I’d tell myself, “It’s not the tools; it’s how you use them,” and for the most part, I believed it. That mindset worked for a long time, pushing me to focus on skill over equipment. But recently, an ortho-linear keyboard forced me to confront an uncomfortable truth: I wasn’t dismissing these tools because they were unnecessary. I had already spent hours practicing touch typing on traditional layouts, crashing repeatedly against the unnatural feel and confusing skew of those designs. It wasn’t about a lack of effort—it was about needing the right tool to make progress. But I wouldn’t realise this until many years later.

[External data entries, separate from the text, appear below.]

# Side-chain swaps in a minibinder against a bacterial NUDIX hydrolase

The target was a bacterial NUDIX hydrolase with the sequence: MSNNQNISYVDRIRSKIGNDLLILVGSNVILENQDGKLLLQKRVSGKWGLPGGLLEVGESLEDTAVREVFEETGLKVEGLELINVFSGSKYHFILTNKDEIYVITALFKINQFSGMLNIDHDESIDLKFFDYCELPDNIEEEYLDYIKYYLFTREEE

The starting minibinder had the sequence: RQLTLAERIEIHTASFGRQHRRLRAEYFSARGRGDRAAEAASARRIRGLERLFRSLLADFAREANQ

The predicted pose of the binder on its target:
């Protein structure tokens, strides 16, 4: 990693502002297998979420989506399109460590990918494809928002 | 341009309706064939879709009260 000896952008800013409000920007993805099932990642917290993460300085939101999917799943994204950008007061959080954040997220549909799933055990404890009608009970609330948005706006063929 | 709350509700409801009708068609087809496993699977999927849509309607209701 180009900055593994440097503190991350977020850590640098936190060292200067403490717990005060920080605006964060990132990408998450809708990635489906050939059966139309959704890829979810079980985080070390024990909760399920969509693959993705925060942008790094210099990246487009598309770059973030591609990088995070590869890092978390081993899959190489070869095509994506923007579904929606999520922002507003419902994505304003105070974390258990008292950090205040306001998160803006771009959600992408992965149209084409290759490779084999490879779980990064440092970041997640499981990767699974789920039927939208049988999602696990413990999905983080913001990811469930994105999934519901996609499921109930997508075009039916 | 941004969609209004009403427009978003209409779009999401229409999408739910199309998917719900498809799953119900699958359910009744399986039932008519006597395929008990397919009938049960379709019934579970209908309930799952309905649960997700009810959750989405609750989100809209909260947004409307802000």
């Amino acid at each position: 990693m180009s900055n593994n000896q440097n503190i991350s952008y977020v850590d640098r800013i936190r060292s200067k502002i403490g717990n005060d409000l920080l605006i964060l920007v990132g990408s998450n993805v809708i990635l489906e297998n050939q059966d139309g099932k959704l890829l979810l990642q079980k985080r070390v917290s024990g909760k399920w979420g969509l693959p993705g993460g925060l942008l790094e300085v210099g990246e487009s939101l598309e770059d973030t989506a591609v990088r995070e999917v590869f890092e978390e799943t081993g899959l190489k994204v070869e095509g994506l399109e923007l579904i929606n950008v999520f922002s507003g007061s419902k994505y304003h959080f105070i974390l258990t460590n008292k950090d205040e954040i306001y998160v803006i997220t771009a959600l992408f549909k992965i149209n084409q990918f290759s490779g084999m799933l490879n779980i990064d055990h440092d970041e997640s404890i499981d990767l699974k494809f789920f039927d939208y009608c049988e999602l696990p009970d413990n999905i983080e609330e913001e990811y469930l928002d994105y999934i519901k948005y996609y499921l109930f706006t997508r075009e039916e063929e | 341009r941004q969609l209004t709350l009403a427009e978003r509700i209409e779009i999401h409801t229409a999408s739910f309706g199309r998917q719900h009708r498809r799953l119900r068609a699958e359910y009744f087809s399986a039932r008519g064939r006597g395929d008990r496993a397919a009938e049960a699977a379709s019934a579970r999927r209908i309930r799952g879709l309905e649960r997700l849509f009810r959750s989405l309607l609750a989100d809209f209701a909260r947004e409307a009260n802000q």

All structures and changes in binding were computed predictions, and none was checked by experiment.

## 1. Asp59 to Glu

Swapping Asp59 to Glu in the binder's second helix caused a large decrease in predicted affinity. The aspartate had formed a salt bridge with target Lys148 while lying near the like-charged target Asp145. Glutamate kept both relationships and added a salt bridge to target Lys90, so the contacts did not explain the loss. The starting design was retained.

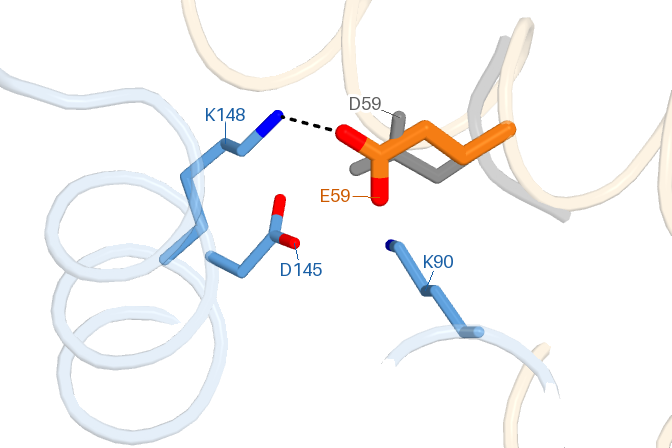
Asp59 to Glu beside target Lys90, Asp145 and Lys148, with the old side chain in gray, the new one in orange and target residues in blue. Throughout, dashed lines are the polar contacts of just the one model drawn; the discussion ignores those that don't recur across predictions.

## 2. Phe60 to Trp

At this point, I just accepted my slow 34 - 40 WPM pace and further developed other coping mechanisms enabling me to quickly jot large ideas in a testable fashion. In the beginning, I used whiteboards, large sheets of paper drawing diagrams, mind maps, and graphs, then mapped everything in my #1 tool, Miro Boards. Combined with vivid and animated imagination, which allowed me to run the code step-by-step in my head, this proved to be a fantastic combo against the slow input methods.
Pivotal Moment
During an intense code crunch, I was writing between 12 and 16 hours a day, producing over 20k lines of code in three weeks. For the first time, I felt the limits of my typing skills holding me back. It wasn’t just the speed—it was the way my slow input repeatedly knocked me out of the flow state. The frustration was immense, but it came with a silver lining: I wasn’t held back by a lack of ideas or skills, but by a physical limitation that I could, in theory, overcome.
Busy with other tasks, projects, and life in general, I kept returning to that pivotal moment of frustration and questioning whether my typing skills were truly the bottleneck. Between YouTube reviews of keyboards and casual conversations about typing with non-techies, the idea kept resurfacing. Eventually, I decided it was time to commit. I purchased the Glove 80 with loud, clicky switches—a bold step that combined my love for tactile feedback with a genuine need for change.

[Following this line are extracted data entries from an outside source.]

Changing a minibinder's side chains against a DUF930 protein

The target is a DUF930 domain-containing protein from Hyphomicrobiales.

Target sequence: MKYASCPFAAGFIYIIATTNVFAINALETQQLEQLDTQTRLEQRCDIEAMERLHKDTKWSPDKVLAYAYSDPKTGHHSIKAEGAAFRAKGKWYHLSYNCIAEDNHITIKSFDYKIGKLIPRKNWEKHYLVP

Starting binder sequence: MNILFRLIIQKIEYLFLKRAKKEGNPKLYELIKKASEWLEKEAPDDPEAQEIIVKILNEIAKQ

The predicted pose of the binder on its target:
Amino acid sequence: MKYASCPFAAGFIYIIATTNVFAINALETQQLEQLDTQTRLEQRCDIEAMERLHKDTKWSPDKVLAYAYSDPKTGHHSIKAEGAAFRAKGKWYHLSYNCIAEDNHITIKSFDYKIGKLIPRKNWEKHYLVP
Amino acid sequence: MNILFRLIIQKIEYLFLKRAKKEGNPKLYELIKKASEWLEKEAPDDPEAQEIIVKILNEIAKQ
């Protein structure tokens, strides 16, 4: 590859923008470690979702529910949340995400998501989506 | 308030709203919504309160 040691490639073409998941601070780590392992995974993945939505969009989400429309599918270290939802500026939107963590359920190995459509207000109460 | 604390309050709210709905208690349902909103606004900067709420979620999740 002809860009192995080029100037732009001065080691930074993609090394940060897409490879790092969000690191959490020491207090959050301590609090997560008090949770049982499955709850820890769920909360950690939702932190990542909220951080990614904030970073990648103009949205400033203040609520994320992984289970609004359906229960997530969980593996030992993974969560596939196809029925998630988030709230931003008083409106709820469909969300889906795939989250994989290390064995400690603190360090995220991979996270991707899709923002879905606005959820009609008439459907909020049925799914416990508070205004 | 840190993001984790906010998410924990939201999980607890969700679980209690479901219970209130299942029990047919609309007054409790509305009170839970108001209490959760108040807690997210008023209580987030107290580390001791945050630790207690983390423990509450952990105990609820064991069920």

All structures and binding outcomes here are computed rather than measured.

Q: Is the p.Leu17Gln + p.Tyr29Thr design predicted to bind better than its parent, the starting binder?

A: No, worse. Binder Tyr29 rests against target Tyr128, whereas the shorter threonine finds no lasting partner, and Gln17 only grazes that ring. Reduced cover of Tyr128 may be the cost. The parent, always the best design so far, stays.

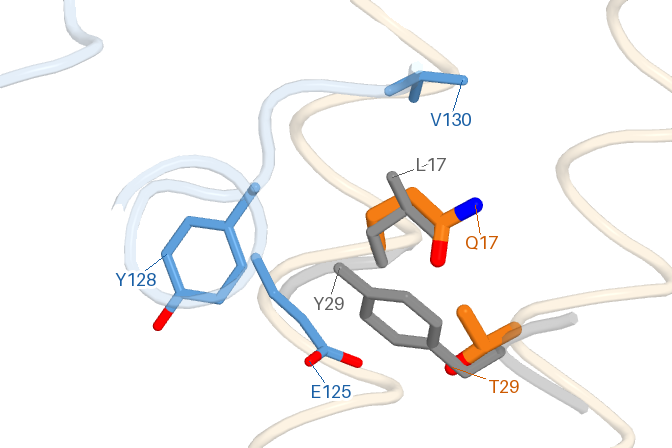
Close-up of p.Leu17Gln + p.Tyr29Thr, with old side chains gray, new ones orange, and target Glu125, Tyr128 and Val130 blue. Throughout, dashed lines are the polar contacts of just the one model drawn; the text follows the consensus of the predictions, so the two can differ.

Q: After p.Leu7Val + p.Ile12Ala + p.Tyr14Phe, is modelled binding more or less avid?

Once it arrived, I made it a habit to practice touch typing both morning and evening, fitting in quick sessions whenever possible, even using Slack messages as training opportunities. Over two months, I completed 1,539 MonkeyType tests, investing a total of 62 hours into improving my skills. The results were transformative: I went from struggling to touch type to consistently hitting 65 WPM, with records of 78 WPM over 15 seconds and 91 WPM over shorter 10 word bursts. These milestones marked not just progress but a shift in what felt possible—a glimpse of what could become my new standard.
Benefits beyond speed
Staying in the zone
There were always three things that pulled me out of focus: the relentless blinking of the cursor, the pressure of maintaining eye contact, and, of course, the ever-present distraction of TV. Learning touch typing changed everything. It allowed me to break free from the screen’s grip, letting my thoughts flow uninterrupted and keeping my focus on a single idea for much longer stretches of time.
Writing notes on call/ video call
Multitasking is something I’m very much known for to have an almost absolute lack of, but touch typing has made it more manageable. Taking notes during calls or video meetings has become far more efficient than my attempts at handwritten notes, which were always a bit of a struggle.

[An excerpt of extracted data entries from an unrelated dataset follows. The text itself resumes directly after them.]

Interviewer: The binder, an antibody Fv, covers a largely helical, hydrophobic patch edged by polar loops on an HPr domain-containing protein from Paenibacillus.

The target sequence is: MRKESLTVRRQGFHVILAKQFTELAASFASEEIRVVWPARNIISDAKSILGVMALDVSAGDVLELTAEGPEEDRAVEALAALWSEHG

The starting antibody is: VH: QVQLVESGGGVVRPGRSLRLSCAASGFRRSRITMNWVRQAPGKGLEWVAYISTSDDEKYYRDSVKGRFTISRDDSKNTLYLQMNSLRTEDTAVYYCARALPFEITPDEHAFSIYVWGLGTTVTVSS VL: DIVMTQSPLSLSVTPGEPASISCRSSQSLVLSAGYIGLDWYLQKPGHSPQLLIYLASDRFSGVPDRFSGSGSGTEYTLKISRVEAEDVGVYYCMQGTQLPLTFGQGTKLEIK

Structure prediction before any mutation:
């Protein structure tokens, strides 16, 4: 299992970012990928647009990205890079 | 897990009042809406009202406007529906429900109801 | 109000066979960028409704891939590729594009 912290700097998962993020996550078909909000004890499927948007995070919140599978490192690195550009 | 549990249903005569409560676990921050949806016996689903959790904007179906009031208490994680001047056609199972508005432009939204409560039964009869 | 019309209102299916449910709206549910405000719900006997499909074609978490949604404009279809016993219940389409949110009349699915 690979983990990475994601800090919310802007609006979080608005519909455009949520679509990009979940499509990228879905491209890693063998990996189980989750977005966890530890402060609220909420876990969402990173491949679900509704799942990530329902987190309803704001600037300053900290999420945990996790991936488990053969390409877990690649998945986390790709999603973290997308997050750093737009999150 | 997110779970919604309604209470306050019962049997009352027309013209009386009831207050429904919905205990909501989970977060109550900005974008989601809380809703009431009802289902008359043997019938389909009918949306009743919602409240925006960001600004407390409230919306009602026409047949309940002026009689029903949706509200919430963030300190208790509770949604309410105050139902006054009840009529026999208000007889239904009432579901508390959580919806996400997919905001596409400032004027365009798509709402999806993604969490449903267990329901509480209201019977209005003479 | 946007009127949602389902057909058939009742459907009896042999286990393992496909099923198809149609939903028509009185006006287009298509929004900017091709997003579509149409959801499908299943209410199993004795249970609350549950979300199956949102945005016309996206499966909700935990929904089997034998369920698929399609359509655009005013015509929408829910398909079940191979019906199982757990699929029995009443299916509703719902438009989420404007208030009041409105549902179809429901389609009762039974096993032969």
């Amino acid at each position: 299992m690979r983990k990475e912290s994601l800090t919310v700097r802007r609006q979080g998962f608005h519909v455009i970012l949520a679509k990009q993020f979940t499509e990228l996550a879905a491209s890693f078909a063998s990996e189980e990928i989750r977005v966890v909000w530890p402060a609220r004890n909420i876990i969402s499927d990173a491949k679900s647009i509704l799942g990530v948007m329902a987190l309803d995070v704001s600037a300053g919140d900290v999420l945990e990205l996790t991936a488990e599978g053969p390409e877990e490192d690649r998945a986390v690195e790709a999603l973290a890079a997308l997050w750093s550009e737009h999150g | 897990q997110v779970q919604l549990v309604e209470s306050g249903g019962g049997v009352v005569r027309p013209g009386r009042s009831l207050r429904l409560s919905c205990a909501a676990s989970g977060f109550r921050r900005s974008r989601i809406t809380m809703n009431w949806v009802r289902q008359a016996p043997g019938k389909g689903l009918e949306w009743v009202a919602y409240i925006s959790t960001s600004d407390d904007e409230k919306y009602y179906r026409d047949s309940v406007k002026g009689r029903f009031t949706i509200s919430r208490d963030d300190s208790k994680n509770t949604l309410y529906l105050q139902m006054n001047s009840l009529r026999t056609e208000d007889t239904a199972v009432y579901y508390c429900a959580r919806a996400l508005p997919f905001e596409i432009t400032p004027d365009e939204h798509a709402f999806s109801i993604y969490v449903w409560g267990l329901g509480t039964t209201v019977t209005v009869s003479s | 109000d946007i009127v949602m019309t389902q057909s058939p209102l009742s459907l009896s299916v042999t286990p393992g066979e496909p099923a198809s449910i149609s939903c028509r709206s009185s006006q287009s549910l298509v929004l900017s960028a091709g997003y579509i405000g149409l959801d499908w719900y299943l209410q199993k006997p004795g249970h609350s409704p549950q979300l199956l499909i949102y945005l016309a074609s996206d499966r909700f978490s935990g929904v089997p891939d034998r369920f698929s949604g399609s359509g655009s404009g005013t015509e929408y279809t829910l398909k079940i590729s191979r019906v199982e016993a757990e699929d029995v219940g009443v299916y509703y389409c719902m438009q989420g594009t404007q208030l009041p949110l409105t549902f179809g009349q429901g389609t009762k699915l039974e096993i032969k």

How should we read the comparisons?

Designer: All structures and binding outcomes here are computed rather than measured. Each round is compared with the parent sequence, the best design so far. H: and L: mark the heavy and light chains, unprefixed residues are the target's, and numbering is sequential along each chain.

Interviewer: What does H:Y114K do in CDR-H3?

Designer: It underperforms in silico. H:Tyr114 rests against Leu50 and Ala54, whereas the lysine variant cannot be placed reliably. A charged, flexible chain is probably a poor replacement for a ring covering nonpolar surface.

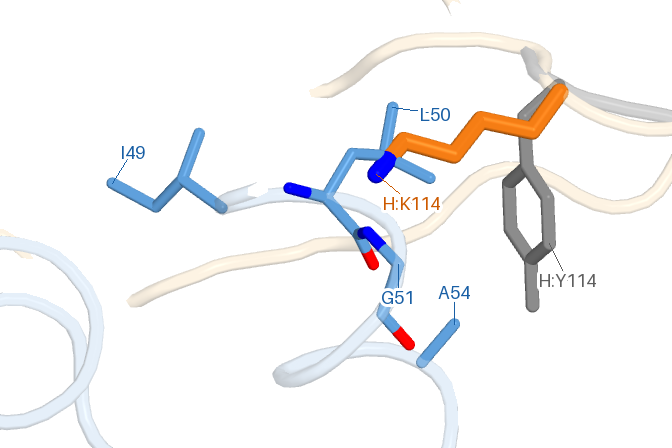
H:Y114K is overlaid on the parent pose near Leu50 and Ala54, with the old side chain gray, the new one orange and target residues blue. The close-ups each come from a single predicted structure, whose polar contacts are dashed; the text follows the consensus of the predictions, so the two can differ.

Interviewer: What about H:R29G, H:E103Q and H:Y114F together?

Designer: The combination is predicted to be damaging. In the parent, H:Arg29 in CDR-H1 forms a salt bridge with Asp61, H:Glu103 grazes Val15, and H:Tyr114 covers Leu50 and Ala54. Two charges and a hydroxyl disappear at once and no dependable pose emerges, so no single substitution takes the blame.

Unlocking the world of shortcuts
Discovering touch typing unlocked an entirely new dimension of efficiency. Every single key became an opportunity to bypass the mouse, especially when paired with tools like Shortcat or Vimium—apps that integrate seamlessly with any Chromium-based browser, even Arc. For someone already familiar with daily shortcuts in their IDE or other tools, it was like expanding a familiar language, opening up space for more exotic combinations and workflows I hadn’t even considered before.
And finally…
What I didn’t realize at the time was how much this experience would reshape my relationship with tools and gear. It taught me to stop seeing them as shortcuts or luxuries and start appreciating them as enablers—access points to greater productivity, creativity, and comfort. It’s not that my skepticism about “toys” has vanished entirely—that knee-jerk reaction is still there. But now, I’m more open to the idea that the right tool, even one that requires effort to master, can be worth every bit of the investment.